Collection entries:
________

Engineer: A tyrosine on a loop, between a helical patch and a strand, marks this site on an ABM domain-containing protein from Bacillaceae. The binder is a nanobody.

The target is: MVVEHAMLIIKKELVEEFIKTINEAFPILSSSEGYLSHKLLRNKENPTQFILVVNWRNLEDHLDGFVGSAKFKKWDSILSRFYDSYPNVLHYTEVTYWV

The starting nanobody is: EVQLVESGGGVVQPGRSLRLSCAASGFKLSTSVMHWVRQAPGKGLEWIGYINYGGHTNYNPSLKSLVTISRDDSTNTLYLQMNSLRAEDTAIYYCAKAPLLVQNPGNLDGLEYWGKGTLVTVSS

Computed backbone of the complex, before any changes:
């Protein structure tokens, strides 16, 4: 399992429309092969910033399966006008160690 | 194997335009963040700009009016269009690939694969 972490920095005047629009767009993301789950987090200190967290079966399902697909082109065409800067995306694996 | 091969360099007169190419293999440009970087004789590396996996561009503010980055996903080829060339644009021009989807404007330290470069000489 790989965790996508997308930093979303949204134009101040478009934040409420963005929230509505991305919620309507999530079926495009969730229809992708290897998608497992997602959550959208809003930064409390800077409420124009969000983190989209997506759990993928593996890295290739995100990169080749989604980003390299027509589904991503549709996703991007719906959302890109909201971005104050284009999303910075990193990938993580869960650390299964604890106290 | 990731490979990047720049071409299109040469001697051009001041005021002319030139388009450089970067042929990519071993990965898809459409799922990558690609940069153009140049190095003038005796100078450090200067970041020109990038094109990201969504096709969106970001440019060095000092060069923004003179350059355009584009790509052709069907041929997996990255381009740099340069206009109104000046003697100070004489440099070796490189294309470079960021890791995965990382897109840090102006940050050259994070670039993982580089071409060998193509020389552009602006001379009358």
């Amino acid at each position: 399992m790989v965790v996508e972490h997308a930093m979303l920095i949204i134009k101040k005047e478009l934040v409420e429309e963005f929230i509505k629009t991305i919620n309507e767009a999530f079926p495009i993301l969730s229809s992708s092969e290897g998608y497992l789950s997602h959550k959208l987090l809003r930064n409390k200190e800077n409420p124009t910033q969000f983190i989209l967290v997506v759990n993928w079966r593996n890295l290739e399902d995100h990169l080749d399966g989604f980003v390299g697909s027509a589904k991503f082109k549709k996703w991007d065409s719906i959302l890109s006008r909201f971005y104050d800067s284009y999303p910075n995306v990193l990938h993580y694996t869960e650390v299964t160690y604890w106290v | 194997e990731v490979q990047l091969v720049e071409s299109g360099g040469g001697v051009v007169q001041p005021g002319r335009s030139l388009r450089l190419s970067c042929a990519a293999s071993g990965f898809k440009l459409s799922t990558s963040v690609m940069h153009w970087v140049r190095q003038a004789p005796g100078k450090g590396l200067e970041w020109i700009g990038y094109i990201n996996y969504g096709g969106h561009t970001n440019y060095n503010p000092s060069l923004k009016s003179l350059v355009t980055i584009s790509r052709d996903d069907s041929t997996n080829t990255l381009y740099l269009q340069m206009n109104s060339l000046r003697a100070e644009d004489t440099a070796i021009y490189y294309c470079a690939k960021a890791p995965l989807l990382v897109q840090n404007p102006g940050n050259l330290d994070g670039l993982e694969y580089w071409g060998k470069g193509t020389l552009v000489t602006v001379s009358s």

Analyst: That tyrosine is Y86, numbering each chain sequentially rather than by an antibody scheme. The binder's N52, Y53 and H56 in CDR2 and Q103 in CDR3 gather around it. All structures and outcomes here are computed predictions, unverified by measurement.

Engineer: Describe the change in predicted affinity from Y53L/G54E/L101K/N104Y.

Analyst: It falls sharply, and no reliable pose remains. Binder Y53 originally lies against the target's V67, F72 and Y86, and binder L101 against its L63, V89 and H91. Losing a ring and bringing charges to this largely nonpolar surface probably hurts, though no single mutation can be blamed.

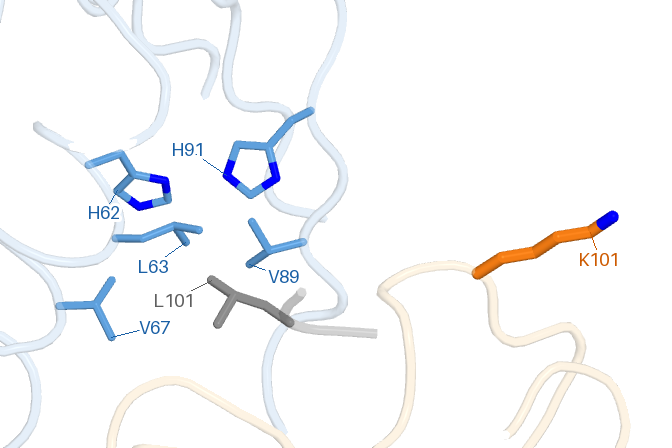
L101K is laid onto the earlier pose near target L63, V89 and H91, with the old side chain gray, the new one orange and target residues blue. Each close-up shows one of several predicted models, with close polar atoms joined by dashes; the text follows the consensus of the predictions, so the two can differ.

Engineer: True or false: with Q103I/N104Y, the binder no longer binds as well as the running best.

________

[Required action]:
Whenever "Engineer" occurs in a line above, copy that line.

[Problem solution]:
Engineer: A tyrosine on a loop, between a helical patch and a strand, marks this site on an ABM domain-containing protein from Bacillaceae. The binder is a nanobody.
Engineer: Describe the change in predicted affinity from Y53L/G54E/L101K/N104Y.
Engineer: True or false: with Q103I/N104Y, the binder no longer binds as well as the running best.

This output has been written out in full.